The task: Print word for word the first line of the records below and every following line through the one containing "Predicted complex (target, then"; print nothing else.

(Beginning of Source records)

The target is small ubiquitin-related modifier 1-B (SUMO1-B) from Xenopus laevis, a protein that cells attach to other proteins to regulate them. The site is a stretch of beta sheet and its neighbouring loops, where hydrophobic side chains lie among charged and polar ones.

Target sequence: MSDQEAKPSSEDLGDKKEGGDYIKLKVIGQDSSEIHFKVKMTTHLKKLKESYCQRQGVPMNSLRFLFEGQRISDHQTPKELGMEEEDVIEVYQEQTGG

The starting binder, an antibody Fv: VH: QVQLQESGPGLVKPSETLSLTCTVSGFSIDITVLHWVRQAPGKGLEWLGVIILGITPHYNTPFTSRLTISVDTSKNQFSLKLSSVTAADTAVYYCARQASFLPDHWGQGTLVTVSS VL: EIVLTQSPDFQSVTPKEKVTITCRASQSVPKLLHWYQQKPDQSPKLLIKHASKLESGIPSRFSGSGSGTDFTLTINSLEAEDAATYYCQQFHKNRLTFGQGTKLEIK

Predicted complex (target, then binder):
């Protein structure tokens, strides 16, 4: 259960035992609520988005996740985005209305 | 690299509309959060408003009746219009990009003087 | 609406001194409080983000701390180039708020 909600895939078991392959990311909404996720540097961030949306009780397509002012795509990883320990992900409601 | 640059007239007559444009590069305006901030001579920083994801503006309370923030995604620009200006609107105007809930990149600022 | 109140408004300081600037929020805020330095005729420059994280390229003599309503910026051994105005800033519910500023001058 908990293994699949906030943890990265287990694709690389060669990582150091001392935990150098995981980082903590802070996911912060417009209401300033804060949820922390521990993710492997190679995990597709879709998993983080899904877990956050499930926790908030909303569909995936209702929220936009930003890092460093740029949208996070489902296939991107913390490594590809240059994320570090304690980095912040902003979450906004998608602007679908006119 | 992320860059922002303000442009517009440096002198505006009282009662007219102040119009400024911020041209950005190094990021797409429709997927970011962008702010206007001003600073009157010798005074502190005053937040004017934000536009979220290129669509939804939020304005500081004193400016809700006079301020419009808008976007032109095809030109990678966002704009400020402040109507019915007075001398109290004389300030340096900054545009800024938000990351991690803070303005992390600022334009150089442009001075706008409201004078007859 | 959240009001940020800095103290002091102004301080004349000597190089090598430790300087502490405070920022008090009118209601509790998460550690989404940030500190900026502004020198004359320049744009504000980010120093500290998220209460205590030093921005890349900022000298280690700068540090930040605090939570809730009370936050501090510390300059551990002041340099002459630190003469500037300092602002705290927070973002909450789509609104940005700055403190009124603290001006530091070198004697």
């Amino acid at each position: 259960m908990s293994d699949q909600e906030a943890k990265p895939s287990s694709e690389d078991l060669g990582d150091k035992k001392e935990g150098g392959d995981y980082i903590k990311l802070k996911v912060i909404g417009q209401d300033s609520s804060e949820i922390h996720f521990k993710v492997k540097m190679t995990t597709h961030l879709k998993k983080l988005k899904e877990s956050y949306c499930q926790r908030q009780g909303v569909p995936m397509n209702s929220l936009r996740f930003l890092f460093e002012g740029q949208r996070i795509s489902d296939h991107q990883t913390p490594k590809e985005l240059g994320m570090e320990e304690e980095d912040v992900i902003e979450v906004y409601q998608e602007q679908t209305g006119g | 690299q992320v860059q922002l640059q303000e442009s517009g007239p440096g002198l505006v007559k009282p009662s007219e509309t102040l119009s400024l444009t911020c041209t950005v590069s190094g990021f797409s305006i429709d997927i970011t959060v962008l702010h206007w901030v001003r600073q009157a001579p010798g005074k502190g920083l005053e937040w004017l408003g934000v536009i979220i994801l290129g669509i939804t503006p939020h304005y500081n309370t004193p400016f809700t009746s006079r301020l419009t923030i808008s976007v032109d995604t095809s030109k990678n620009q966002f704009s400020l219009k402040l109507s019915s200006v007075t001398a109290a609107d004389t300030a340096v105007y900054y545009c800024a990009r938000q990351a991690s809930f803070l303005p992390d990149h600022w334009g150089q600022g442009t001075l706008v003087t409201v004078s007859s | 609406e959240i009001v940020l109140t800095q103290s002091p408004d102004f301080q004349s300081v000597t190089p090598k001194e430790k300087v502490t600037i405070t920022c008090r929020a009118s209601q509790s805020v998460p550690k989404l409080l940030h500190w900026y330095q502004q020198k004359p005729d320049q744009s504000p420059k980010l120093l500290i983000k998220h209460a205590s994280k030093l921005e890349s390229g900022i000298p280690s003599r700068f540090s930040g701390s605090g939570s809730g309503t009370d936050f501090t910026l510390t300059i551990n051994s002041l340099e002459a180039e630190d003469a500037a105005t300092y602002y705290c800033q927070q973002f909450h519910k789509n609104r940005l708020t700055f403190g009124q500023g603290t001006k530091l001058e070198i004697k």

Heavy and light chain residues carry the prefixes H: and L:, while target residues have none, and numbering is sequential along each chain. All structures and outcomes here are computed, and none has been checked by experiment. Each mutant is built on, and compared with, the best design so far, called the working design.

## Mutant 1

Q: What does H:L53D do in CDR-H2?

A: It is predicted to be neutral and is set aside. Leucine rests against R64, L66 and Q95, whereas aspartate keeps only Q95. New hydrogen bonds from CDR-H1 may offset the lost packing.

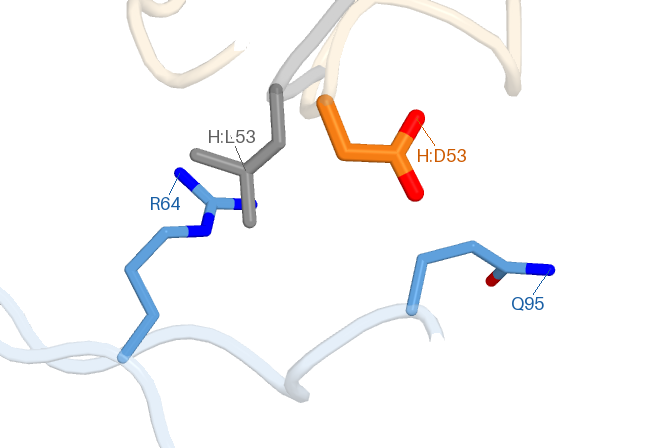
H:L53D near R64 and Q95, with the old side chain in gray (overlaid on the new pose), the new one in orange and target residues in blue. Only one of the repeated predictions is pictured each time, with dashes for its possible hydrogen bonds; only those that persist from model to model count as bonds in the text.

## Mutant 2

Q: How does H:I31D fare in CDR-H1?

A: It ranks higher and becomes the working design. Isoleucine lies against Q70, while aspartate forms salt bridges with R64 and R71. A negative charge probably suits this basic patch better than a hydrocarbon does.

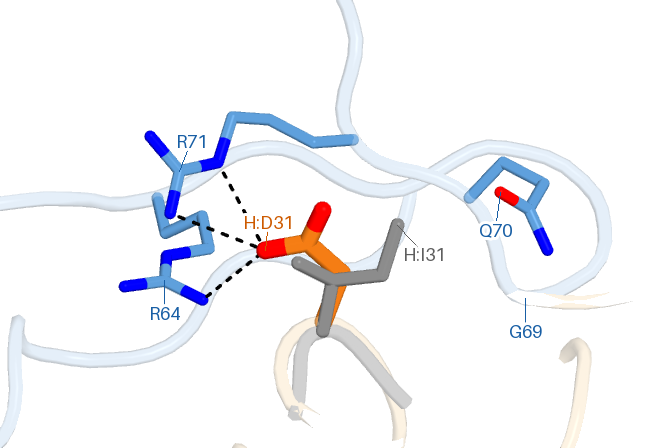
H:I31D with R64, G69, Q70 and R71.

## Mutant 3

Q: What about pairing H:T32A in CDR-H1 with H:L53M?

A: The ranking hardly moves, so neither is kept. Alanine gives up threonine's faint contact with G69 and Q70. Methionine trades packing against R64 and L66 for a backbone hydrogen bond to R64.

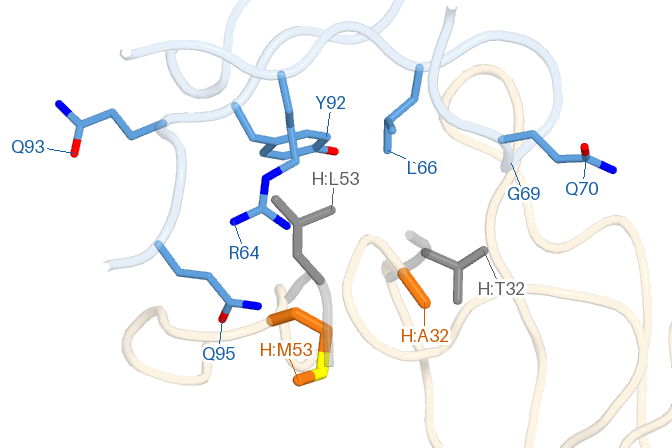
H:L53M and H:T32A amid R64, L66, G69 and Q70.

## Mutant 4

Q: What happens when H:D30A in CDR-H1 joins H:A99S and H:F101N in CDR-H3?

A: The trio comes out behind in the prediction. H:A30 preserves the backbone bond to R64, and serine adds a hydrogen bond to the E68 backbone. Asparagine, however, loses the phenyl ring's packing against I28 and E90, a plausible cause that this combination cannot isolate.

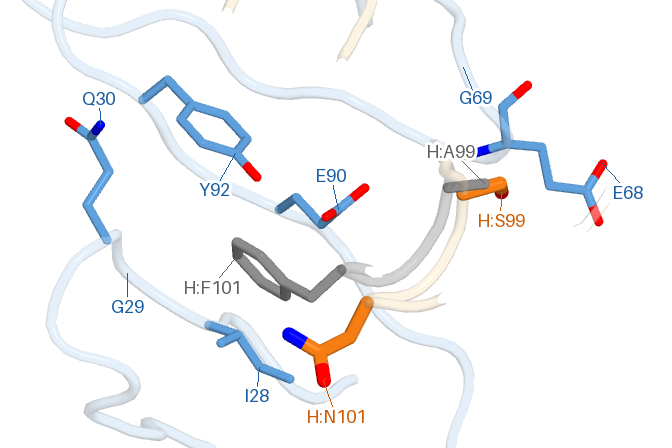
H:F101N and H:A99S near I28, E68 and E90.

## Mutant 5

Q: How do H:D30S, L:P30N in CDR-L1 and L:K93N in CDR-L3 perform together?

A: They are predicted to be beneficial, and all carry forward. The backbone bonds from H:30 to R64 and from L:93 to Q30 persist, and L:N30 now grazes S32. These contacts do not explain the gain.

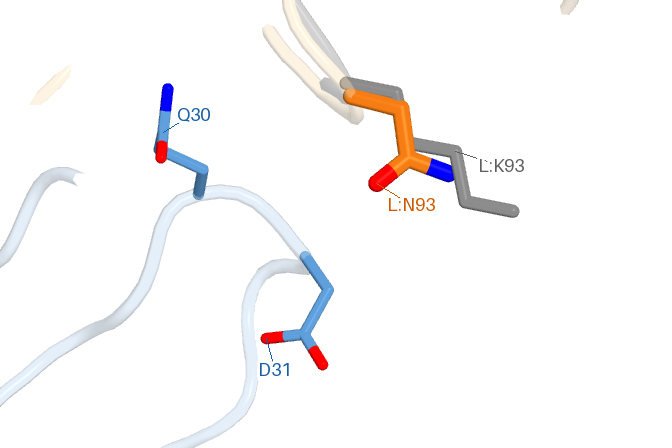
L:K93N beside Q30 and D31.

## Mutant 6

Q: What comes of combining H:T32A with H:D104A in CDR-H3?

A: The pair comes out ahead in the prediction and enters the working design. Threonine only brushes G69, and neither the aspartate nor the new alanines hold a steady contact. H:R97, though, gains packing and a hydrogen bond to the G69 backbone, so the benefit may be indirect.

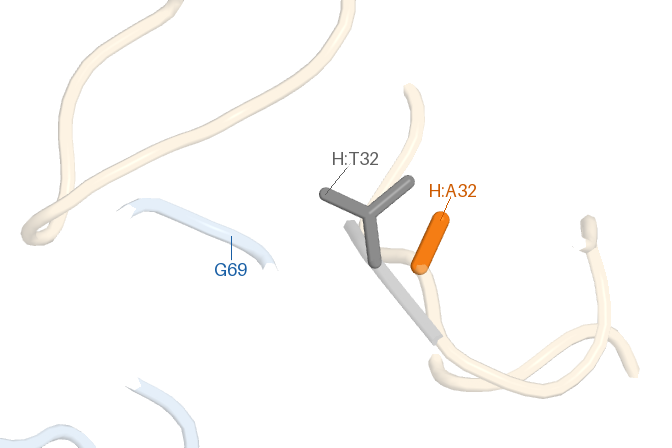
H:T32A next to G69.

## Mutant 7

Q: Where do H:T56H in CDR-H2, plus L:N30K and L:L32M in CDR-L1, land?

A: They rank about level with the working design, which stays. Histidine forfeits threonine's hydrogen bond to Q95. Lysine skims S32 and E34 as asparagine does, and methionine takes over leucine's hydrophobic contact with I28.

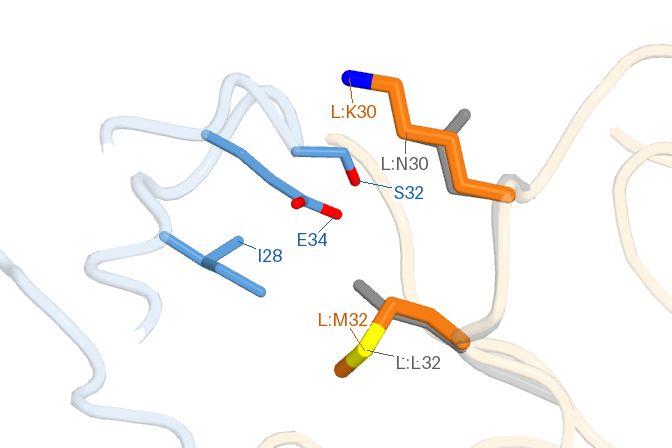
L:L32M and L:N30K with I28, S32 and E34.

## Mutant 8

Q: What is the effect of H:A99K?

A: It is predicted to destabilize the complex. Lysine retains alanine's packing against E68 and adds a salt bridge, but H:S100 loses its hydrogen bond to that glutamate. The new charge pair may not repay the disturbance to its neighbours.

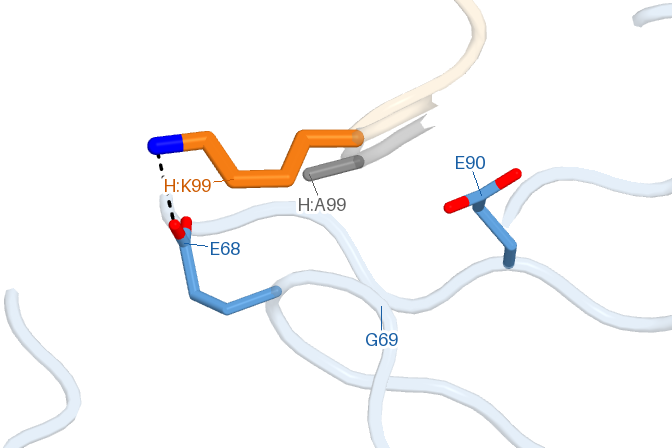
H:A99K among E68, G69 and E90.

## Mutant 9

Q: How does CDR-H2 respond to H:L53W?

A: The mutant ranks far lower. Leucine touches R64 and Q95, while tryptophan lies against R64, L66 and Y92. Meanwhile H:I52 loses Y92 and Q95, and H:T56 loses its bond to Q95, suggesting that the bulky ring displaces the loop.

(End of Source records)

The answer:
The target is small ubiquitin-related modifier 1-B (SUMO1-B) from Xenopus laevis, a protein that cells attach to other proteins to regulate them. The site is a stretch of beta sheet and its neighbouring loops, where hydrophobic side chains lie among charged and polar ones.

Target sequence: MSDQEAKPSSEDLGDKKEGGDYIKLKVIGQDSSEIHFKVKMTTHLKKLKESYCQRQGVPMNSLRFLFEGQRISDHQTPKELGMEEEDVIEVYQEQTGG

The starting binder, an antibody Fv: VH: QVQLQESGPGLVKPSETLSLTCTVSGFSIDITVLHWVRQAPGKGLEWLGVIILGITPHYNTPFTSRLTISVDTSKNQFSLKLSSVTAADTAVYYCARQASFLPDHWGQGTLVTVSS VL: EIVLTQSPDFQSVTPKEKVTITCRASQSVPKLLHWYQQKPDQSPKLLIKHASKLESGIPSRFSGSGSGTDFTLTINSLEAEDAATYYCQQFHKNRLTFGQGTKLEIK

Predicted complex (target, then binder):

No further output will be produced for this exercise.